▶ **PROVIDED DATA**:

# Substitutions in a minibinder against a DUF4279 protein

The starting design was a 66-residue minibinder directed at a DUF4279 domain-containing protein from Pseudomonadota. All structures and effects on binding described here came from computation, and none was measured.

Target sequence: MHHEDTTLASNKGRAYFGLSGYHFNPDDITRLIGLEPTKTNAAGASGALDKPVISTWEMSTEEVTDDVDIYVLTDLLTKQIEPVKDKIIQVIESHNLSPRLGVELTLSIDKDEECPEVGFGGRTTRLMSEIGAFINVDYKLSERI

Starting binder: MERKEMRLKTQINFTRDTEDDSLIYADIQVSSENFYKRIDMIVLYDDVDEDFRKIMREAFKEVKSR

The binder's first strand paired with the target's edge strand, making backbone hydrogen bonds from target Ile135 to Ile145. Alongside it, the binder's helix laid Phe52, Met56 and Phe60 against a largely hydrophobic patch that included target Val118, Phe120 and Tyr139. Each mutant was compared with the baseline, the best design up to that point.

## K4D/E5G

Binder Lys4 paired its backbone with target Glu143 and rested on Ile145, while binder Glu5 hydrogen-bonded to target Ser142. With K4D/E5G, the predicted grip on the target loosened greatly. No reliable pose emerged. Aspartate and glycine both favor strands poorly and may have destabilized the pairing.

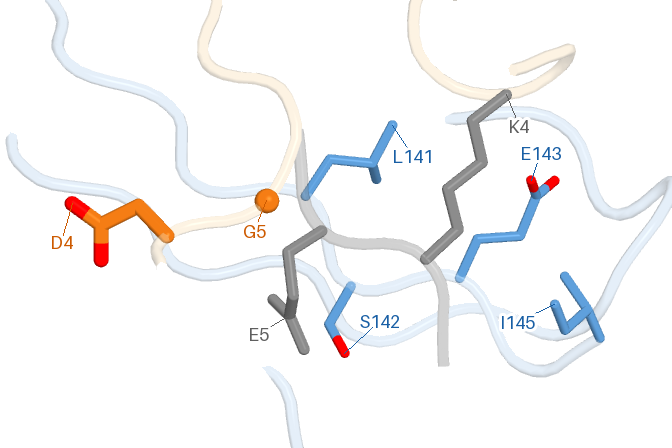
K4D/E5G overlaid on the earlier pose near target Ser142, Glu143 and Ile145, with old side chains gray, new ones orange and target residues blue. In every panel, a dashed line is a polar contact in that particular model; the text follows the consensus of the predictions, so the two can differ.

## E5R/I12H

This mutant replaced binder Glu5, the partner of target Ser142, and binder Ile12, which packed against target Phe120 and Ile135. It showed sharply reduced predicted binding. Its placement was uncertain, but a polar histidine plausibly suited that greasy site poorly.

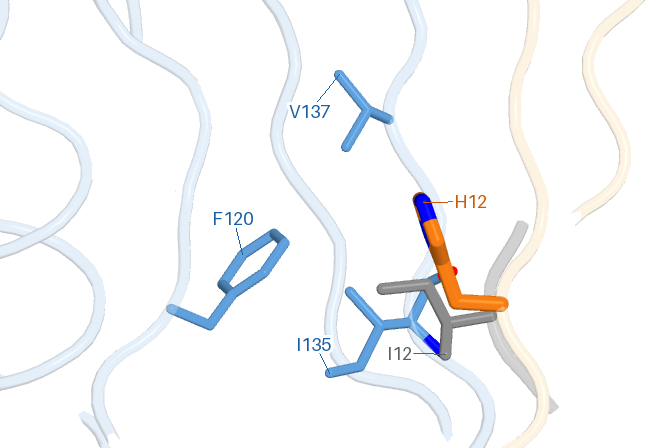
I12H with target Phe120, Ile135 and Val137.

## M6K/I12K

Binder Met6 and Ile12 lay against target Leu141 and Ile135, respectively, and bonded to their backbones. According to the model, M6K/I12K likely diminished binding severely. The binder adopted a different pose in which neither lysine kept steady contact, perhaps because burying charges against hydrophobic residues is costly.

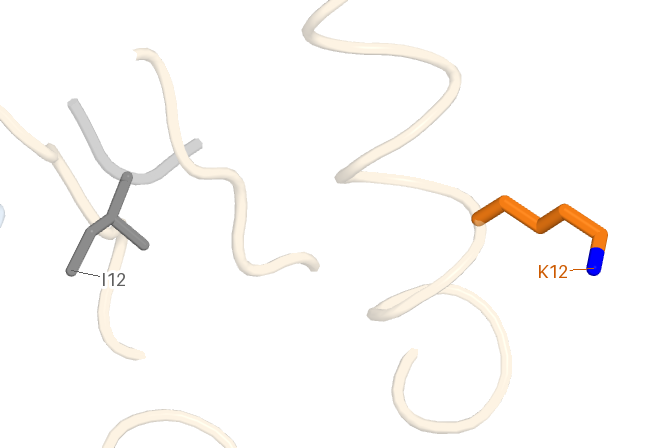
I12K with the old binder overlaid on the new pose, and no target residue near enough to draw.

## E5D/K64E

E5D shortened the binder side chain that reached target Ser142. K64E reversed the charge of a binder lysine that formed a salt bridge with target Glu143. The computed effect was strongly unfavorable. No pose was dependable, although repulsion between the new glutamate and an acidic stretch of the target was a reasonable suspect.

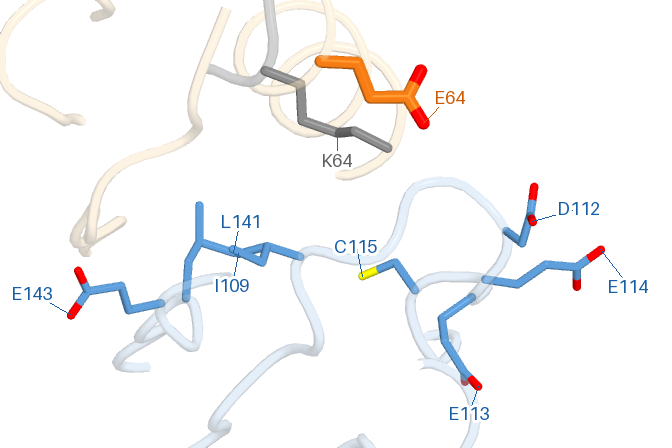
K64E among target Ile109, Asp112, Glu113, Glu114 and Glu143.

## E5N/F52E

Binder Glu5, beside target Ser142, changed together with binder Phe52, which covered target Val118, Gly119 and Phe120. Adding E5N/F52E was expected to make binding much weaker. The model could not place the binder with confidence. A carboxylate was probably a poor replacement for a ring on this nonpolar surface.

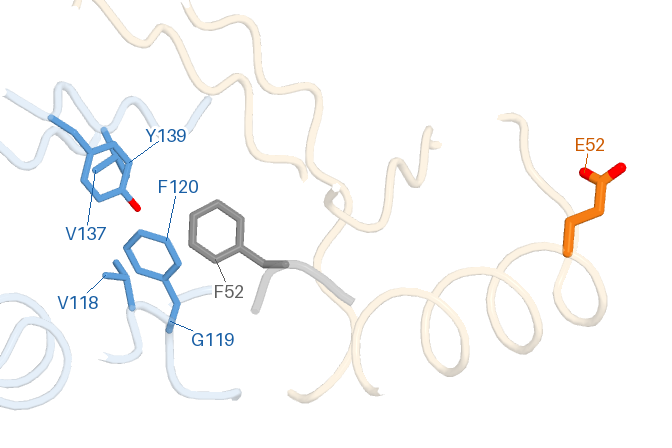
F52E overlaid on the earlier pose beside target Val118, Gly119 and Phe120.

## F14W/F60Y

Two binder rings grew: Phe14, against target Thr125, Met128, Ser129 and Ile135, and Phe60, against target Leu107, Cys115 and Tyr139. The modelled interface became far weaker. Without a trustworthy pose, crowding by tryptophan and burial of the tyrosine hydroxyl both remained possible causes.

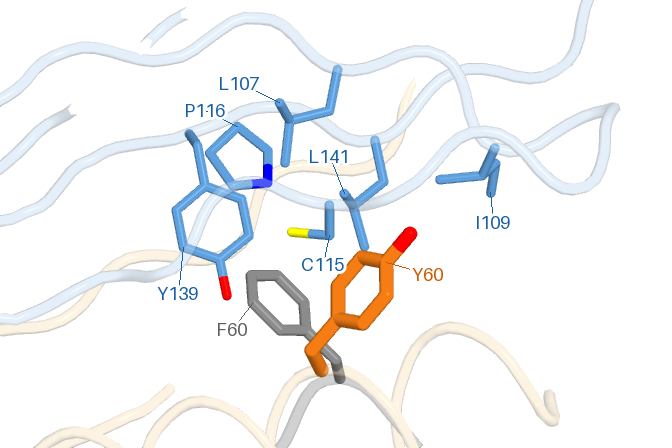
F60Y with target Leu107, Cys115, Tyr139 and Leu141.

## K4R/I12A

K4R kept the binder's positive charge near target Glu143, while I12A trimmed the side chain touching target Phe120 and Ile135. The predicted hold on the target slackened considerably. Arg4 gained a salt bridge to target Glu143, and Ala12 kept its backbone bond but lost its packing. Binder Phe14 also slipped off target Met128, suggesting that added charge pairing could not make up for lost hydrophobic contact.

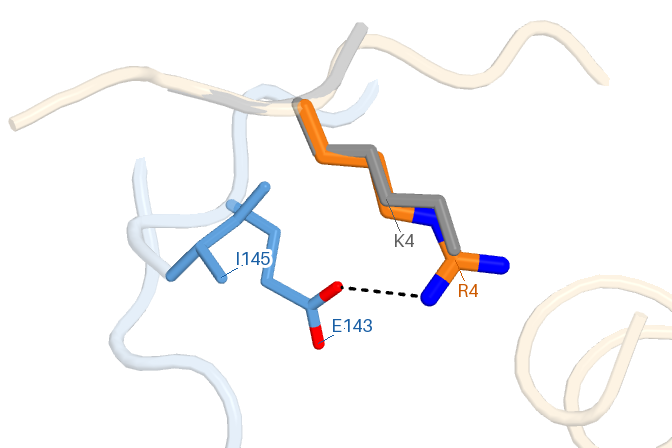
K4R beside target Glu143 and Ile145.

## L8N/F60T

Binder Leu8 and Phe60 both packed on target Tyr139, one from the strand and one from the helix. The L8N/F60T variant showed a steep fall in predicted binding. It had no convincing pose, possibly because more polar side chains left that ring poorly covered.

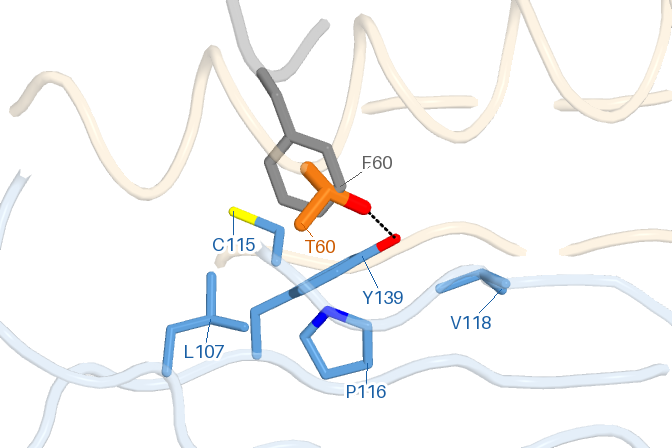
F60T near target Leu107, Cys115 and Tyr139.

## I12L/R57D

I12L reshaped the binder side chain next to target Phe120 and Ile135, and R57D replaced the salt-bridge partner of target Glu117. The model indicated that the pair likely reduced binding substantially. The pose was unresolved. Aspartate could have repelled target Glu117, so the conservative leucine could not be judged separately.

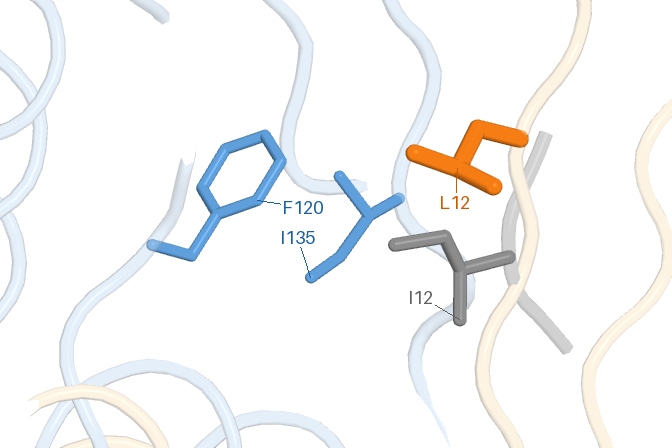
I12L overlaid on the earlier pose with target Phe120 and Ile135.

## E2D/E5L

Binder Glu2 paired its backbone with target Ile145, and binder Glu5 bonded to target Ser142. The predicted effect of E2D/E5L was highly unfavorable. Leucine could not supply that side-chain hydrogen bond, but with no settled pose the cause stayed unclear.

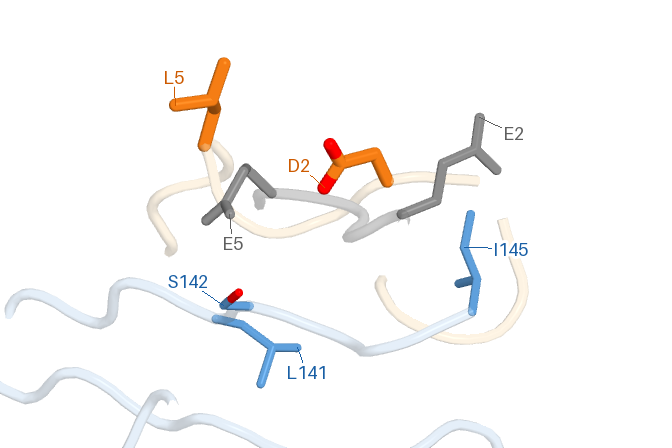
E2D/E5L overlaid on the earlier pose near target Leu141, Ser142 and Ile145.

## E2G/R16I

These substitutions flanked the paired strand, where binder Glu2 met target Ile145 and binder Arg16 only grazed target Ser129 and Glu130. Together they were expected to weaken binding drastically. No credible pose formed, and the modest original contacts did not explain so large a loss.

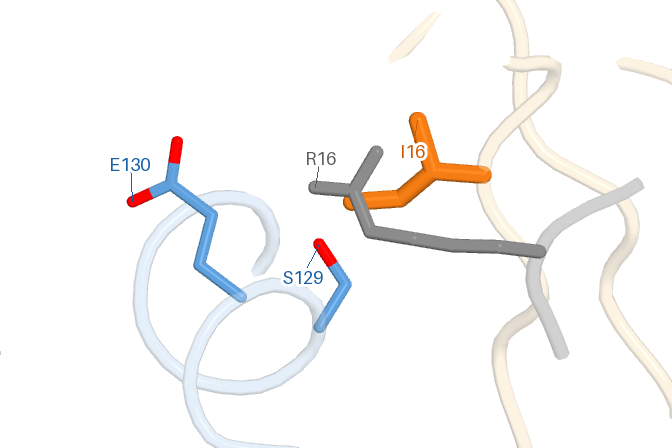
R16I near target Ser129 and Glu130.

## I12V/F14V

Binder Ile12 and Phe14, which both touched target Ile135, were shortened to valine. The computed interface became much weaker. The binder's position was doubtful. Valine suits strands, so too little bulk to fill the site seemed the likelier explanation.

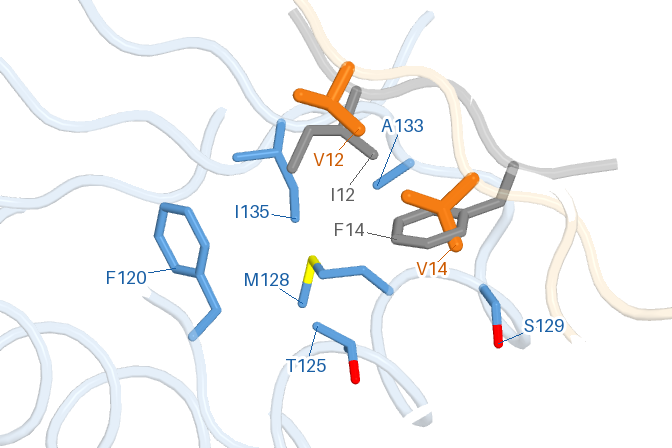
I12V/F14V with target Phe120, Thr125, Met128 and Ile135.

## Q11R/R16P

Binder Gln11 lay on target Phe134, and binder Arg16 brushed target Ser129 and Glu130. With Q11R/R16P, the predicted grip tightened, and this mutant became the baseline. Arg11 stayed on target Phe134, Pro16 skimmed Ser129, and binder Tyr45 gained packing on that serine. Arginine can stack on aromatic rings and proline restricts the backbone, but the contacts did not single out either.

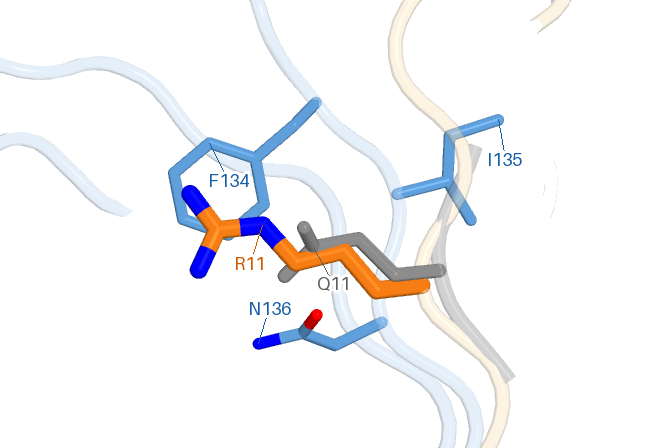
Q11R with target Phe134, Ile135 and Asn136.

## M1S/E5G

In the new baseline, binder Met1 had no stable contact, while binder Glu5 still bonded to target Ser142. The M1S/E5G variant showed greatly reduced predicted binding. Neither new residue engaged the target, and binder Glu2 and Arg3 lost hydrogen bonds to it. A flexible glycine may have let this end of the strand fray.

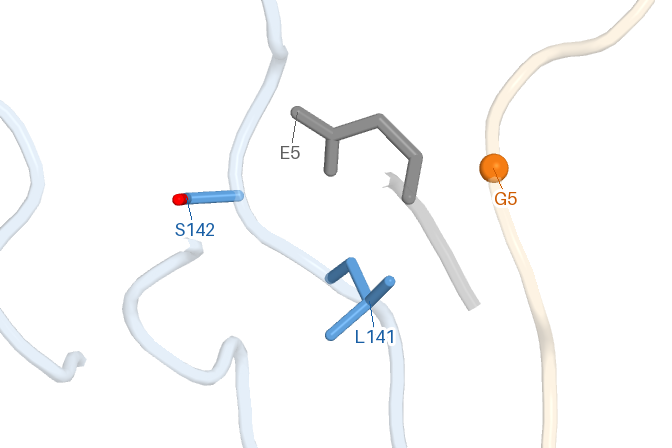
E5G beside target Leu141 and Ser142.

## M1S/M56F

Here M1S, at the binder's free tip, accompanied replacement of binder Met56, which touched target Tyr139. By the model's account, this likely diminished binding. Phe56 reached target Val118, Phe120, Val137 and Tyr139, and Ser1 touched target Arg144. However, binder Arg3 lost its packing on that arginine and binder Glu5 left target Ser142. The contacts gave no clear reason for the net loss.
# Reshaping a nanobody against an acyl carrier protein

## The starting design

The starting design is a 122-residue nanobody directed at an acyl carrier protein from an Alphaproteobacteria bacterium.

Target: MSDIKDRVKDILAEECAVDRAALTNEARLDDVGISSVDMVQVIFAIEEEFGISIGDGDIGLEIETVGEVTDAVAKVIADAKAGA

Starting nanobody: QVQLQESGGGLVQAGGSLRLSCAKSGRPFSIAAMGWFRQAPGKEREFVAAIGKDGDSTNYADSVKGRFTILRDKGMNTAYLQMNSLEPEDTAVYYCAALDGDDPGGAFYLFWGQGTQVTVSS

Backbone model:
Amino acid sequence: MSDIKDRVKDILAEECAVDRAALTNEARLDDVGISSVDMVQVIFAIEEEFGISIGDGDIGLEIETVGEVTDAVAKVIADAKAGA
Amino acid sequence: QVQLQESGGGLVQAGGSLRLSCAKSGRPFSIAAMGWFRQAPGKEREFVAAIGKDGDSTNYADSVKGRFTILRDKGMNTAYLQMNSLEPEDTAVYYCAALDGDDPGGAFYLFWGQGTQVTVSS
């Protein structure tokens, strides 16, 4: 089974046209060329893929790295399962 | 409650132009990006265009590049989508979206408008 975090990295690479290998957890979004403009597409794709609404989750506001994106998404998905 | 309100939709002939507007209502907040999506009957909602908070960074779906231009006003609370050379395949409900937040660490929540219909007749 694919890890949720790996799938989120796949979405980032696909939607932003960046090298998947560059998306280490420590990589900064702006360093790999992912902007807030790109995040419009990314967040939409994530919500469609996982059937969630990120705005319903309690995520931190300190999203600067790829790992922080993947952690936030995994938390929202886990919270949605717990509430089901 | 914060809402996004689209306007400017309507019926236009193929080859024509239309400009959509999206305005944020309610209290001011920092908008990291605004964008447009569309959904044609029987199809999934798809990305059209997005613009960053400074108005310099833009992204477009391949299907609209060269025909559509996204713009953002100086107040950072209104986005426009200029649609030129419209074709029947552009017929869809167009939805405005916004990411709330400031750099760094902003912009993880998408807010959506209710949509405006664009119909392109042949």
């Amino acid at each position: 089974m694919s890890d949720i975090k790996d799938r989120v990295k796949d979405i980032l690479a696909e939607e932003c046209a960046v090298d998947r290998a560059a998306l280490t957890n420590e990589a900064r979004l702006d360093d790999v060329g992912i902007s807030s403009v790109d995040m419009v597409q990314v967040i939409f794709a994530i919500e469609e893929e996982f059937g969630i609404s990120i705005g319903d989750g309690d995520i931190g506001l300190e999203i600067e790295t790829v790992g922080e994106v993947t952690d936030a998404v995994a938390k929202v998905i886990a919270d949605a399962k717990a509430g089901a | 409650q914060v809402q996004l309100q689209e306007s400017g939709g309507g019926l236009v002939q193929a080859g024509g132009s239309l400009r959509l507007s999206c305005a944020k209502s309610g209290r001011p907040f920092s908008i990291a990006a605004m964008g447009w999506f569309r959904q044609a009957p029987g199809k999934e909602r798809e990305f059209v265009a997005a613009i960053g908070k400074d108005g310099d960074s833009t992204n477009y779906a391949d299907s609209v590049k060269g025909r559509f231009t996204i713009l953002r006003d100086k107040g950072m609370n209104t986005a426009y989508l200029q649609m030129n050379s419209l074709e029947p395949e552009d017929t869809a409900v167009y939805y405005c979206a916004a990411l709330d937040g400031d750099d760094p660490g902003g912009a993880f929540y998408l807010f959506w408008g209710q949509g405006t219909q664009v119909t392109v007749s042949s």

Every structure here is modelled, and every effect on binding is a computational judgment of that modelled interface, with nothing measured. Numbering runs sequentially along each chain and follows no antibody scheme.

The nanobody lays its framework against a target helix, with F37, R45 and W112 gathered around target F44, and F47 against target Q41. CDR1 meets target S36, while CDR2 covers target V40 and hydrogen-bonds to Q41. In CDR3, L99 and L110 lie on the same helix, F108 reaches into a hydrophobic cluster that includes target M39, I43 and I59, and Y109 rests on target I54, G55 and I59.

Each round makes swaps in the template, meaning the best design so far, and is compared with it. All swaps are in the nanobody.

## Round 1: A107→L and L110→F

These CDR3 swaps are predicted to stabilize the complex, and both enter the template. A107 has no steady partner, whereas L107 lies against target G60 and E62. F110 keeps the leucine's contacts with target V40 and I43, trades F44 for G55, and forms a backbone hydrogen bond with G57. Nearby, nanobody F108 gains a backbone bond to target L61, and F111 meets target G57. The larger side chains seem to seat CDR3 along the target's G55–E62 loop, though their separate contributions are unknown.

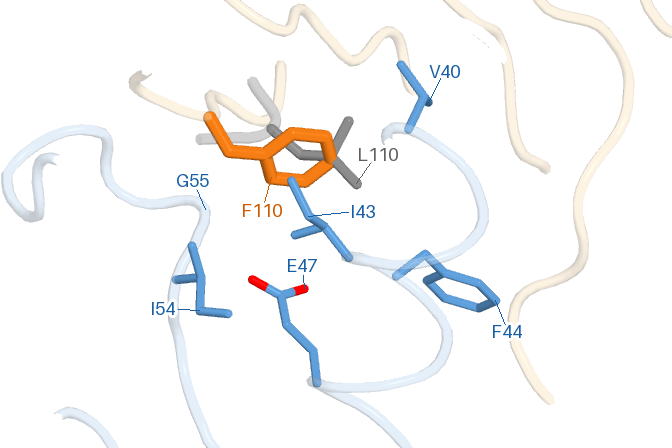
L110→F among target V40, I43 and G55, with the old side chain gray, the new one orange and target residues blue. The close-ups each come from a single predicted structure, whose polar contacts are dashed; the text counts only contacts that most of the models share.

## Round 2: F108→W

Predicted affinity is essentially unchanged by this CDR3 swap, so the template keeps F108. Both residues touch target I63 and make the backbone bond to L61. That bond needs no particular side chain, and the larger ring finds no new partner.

▶ **EXERCISE DESCRIPTION**: Please filter the entries for the word "replaced" and copy the lines that have it.

▶ **TASK ANSWER**:
This mutant replaced binder Glu5, the partner of target Ser142, and binder Ile12, which packed against target Phe120 and Ile135. It showed sharply reduced predicted binding. Its placement was uncertain, but a polar histidine plausibly suited that greasy site poorly.
I12L reshaped the binder side chain next to target Phe120 and Ile135, and R57D replaced the salt-bridge partner of target Glu117. The model indicated that the pair likely reduced binding substantially. The pose was unresolved. Aspartate could have repelled target Glu117, so the conservative leucine could not be judged separately.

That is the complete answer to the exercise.